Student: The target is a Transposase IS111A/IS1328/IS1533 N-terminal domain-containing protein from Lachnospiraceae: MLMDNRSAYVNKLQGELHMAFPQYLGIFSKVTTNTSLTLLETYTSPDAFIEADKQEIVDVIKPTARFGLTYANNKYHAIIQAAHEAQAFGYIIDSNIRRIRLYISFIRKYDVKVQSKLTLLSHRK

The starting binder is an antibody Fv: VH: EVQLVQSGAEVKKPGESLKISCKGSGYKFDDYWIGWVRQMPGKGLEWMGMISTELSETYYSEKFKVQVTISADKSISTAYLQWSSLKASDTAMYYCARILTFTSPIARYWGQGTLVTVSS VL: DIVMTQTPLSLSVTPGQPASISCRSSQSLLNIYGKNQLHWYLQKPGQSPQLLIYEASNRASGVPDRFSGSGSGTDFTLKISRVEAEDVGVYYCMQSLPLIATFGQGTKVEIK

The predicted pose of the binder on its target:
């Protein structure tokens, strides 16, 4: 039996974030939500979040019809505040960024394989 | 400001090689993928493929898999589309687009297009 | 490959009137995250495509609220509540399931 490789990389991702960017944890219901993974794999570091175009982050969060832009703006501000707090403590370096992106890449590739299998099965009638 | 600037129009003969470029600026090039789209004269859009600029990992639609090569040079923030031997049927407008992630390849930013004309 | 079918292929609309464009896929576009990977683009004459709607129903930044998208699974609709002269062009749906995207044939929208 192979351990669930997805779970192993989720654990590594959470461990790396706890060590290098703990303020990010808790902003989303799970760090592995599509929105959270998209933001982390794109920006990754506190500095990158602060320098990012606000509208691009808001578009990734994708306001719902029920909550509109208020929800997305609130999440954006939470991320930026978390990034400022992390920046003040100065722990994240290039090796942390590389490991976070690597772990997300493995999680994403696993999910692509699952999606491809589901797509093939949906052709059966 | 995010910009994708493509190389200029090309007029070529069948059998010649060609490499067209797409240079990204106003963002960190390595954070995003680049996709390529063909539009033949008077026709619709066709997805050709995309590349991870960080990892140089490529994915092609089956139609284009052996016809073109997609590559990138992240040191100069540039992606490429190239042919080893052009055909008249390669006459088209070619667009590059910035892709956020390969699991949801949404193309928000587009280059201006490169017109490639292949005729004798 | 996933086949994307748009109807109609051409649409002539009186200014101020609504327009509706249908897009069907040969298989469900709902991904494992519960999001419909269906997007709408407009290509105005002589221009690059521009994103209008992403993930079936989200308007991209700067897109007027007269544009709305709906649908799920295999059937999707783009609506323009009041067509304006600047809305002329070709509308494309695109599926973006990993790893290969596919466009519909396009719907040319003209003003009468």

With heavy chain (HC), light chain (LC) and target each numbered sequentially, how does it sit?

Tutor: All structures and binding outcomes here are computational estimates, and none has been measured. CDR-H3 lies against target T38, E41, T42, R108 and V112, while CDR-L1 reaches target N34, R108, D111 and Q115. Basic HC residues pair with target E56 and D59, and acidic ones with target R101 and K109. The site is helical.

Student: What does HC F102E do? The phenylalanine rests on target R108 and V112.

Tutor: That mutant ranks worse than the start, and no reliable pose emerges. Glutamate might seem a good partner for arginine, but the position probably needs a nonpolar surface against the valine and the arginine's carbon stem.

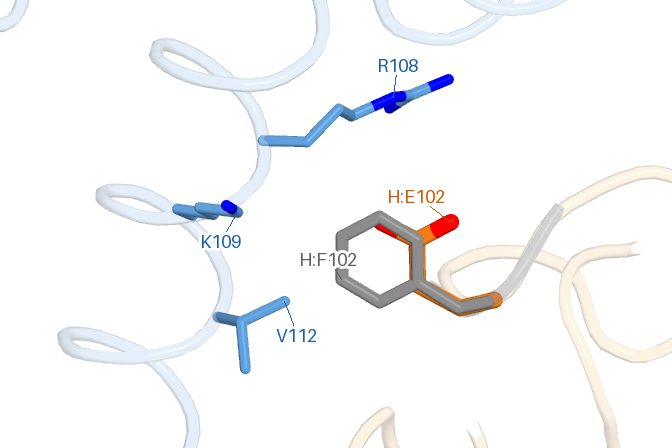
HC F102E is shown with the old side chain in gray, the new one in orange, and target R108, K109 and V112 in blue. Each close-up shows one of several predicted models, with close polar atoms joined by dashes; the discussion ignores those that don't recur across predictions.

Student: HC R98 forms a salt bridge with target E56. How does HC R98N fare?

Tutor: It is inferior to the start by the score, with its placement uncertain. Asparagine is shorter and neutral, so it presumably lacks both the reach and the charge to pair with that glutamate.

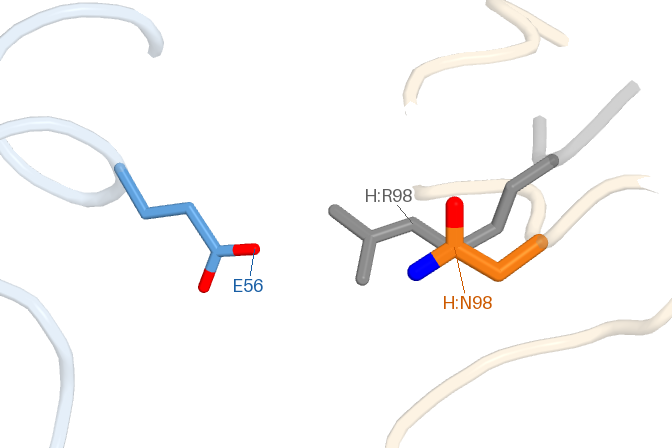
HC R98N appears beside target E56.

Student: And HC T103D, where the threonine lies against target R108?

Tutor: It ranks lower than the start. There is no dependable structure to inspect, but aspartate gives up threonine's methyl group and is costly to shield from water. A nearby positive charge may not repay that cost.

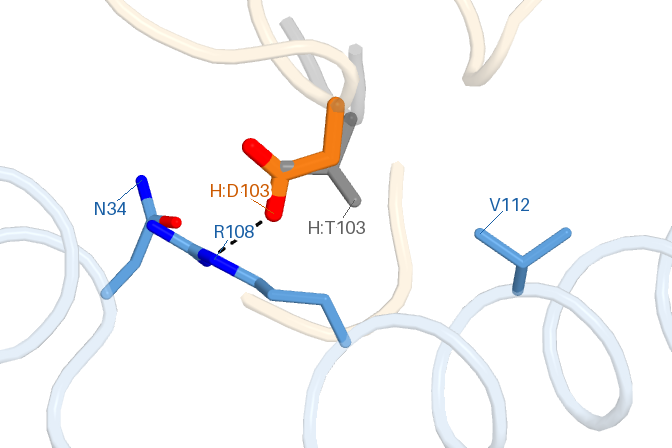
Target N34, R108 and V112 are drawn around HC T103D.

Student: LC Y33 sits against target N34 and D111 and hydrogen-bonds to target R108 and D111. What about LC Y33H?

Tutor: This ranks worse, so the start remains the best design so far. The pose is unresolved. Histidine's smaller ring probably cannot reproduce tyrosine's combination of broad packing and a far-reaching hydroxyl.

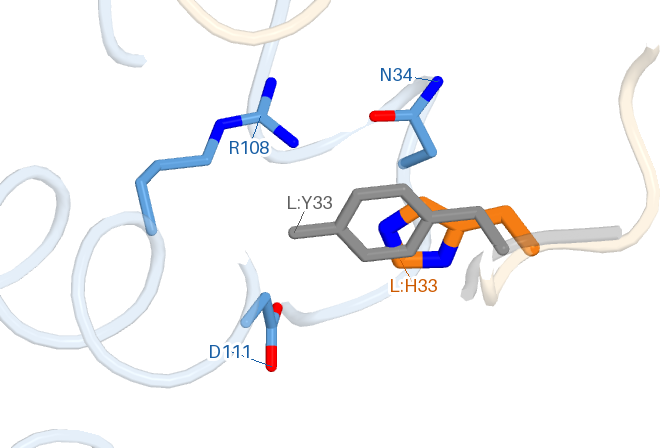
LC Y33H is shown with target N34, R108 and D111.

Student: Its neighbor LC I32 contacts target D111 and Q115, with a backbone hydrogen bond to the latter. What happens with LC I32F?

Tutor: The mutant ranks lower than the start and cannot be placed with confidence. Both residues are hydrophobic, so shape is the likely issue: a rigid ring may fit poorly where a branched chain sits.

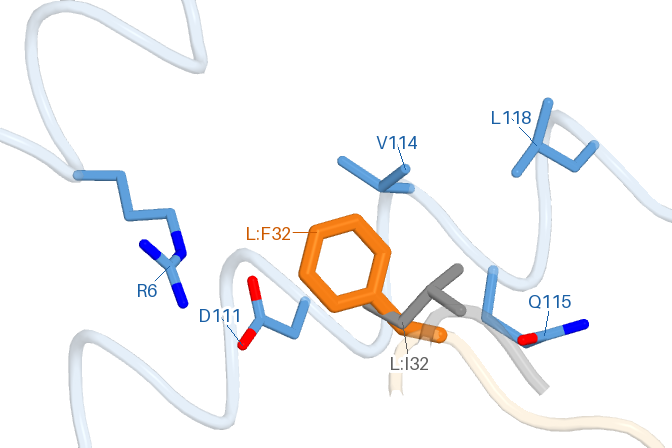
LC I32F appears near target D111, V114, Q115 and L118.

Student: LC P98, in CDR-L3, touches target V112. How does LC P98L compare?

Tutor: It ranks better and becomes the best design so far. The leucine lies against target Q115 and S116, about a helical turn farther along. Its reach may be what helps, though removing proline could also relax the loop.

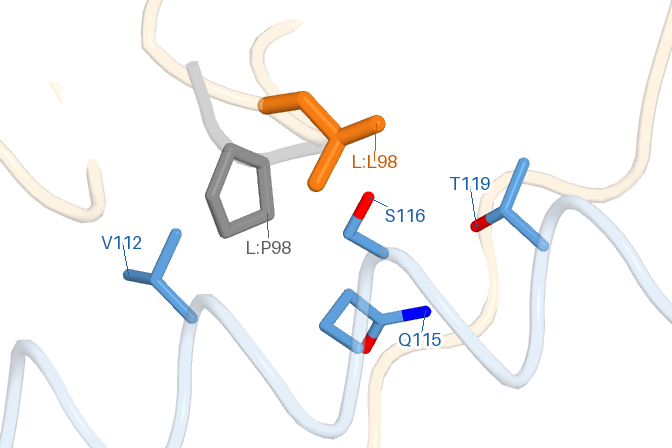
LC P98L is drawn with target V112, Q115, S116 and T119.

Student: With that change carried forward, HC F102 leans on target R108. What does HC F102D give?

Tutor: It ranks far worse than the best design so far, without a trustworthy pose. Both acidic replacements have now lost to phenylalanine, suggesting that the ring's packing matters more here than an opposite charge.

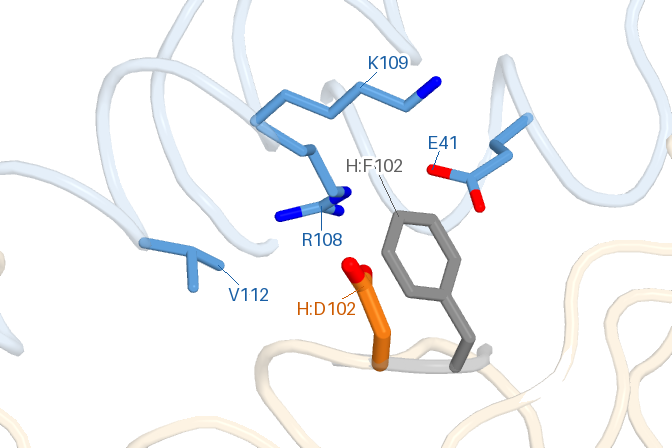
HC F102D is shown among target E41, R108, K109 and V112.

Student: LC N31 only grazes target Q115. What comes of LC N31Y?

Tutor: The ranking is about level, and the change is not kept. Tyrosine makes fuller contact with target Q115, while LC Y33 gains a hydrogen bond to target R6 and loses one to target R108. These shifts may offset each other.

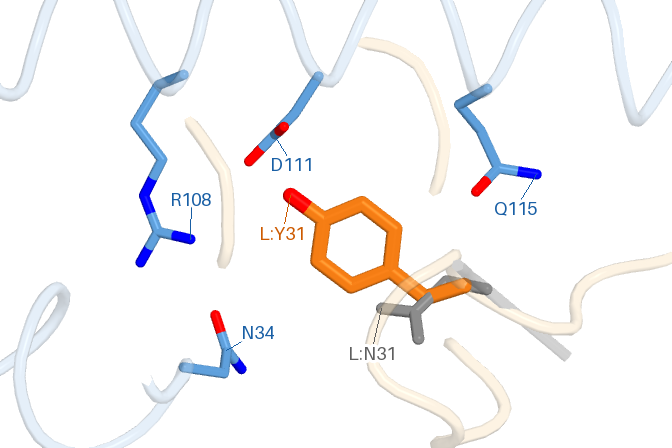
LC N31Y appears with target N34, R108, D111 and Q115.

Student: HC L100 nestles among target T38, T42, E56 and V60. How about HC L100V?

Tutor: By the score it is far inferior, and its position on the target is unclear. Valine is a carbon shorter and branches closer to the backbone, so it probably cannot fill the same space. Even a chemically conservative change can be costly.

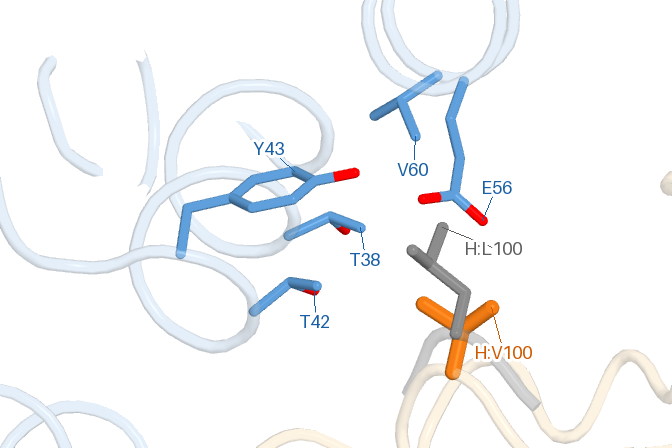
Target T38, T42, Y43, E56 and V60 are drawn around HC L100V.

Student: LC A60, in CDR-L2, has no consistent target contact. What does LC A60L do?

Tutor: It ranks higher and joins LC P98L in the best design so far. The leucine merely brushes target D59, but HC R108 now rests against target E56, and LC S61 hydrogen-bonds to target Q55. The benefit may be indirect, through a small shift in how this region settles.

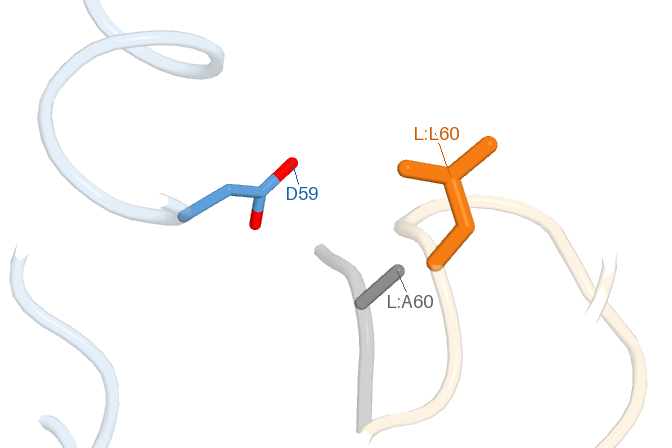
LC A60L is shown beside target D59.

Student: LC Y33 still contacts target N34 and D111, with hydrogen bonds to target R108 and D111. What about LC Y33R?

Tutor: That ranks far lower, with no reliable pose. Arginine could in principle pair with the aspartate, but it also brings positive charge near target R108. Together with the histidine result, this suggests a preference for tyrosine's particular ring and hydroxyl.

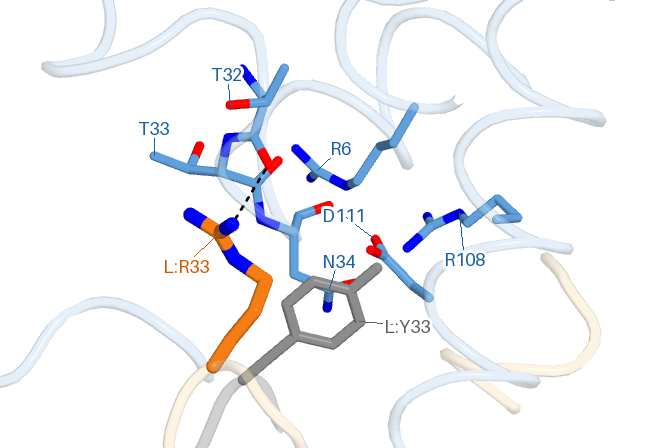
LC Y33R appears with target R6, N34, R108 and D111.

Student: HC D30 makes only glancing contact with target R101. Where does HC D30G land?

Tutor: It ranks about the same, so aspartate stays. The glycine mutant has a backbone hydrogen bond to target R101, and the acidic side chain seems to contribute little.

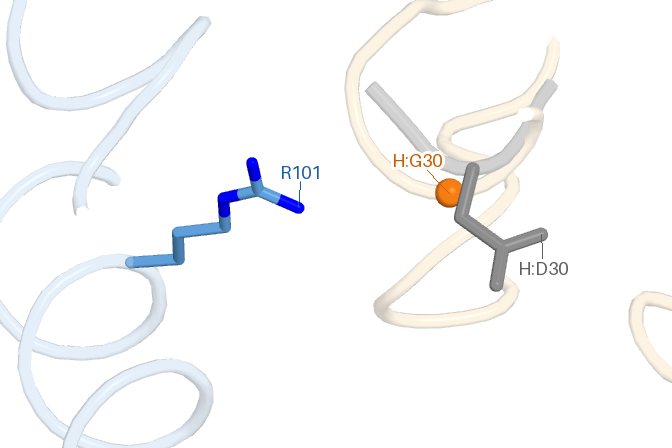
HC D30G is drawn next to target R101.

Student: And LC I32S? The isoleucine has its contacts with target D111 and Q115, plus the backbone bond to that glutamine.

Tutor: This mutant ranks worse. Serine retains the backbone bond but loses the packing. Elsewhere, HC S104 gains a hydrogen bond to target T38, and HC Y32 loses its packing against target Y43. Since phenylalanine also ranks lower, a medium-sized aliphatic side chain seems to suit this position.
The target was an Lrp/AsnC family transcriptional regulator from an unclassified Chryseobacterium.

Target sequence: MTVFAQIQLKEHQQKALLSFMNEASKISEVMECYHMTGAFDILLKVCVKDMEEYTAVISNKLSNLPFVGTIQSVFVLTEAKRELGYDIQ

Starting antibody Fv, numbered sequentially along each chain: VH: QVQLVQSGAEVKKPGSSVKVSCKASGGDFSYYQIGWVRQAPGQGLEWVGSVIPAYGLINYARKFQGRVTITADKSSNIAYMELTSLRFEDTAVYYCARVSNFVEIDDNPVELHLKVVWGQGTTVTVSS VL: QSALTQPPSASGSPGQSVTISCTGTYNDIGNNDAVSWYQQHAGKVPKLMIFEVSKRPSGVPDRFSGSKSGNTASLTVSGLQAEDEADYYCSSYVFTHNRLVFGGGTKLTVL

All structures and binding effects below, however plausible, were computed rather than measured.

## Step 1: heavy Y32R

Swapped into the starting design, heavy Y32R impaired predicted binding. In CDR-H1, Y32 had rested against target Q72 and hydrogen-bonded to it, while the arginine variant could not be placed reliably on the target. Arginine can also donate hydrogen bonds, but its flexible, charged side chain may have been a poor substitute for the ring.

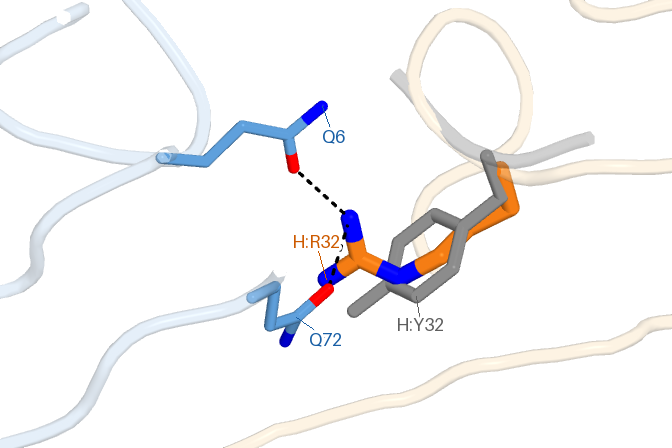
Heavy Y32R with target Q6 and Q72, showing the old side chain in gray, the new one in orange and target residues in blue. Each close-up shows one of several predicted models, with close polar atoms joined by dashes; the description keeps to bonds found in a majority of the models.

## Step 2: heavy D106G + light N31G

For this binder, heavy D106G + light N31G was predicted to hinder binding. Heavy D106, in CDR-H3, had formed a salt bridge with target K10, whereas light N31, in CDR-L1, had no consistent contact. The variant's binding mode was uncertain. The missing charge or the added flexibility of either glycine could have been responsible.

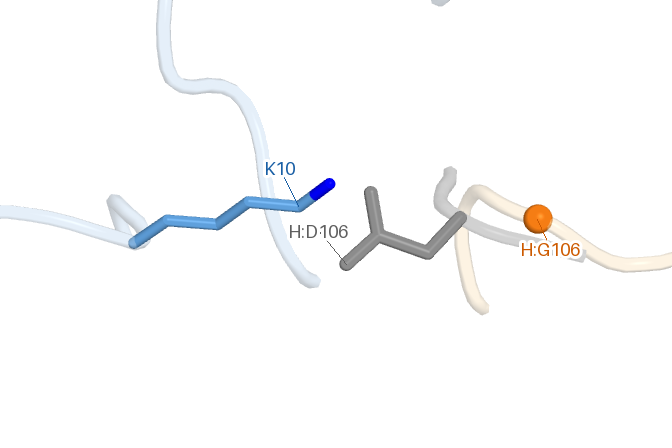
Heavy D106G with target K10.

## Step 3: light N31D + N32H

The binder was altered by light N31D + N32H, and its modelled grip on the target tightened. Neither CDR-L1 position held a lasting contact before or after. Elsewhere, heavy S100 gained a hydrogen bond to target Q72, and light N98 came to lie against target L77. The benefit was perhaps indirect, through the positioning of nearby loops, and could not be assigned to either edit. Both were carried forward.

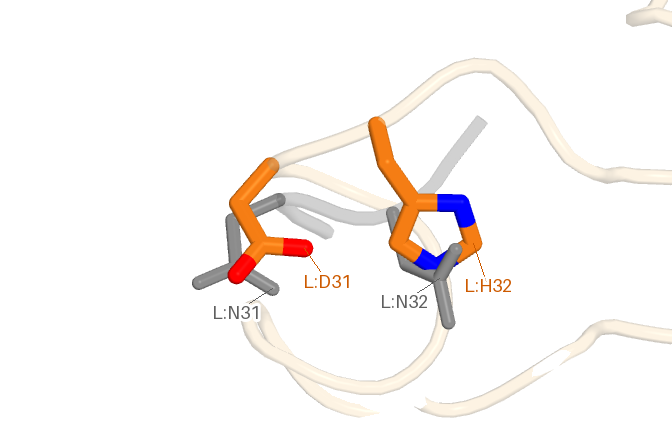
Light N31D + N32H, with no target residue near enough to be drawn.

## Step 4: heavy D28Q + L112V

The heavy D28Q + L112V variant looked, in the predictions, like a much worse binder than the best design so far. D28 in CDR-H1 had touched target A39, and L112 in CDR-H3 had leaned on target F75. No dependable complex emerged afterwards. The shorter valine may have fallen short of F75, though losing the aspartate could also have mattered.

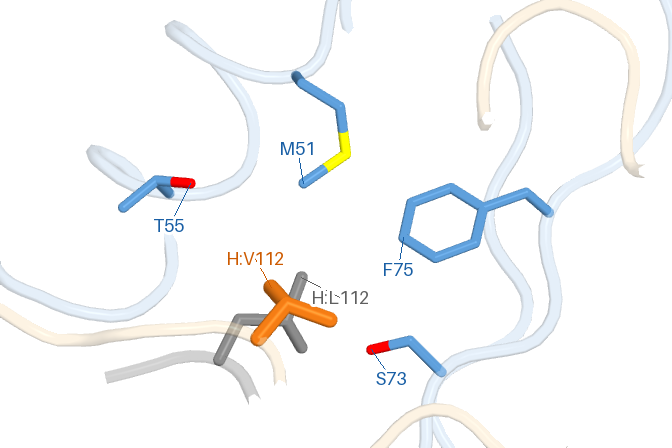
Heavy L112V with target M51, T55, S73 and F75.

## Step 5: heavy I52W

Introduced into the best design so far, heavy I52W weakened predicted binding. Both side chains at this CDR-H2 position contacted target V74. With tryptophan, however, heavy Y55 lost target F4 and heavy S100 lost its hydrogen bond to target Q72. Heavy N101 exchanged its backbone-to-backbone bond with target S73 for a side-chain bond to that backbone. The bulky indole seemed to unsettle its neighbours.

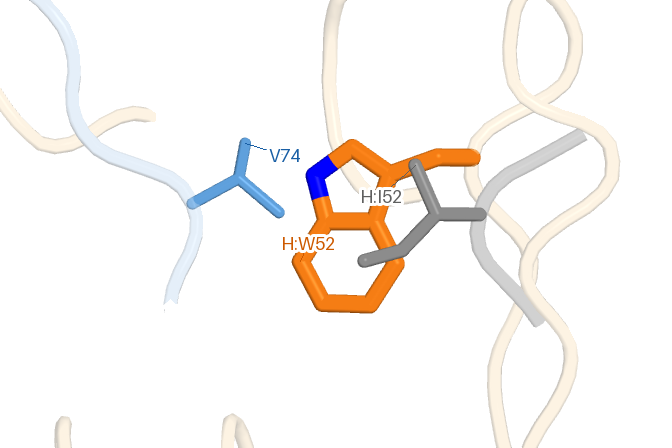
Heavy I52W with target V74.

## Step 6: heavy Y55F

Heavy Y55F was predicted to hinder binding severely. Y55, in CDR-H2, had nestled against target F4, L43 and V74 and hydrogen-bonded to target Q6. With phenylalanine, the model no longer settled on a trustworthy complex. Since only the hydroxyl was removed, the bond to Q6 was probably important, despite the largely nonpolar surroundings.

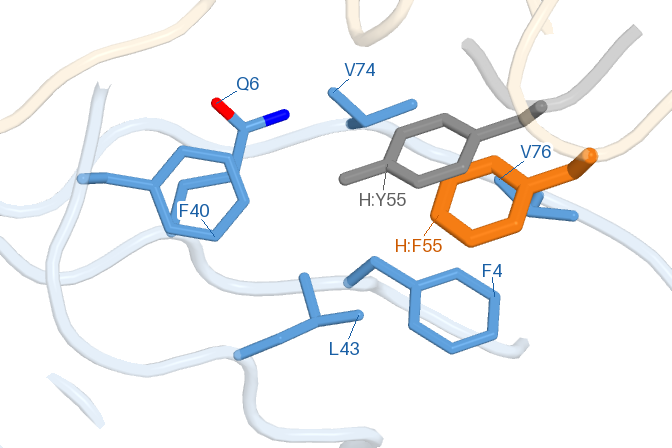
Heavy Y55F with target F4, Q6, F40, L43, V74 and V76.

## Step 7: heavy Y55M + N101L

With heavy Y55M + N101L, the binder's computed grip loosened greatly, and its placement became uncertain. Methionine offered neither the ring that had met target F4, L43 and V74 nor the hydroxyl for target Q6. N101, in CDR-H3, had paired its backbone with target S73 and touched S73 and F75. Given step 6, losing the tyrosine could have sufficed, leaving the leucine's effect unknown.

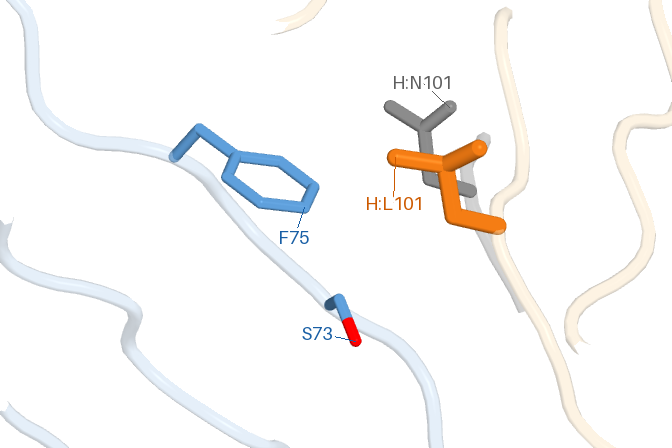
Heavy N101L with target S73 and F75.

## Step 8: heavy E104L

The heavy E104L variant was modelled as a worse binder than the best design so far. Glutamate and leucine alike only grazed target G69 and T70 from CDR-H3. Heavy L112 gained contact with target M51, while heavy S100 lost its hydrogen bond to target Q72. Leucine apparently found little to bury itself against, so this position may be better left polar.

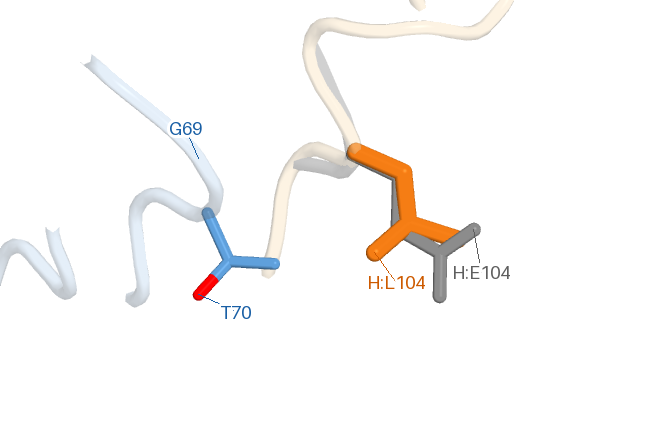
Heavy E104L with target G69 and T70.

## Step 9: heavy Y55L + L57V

• **Problem requirements**
Filter the data for the string "costly". Copy each matching line.

• **Task answer**
Tutor: It ranks lower than the start. There is no dependable structure to inspect, but aspartate gives up threonine's methyl group and is costly to shield from water. A nearby positive charge may not repay that cost.
Tutor: By the score it is far inferior, and its position on the target is unclear. Valine is a carbon shorter and branches closer to the backbone, so it probably cannot fill the same space. Even a chemically conservative change can be costly.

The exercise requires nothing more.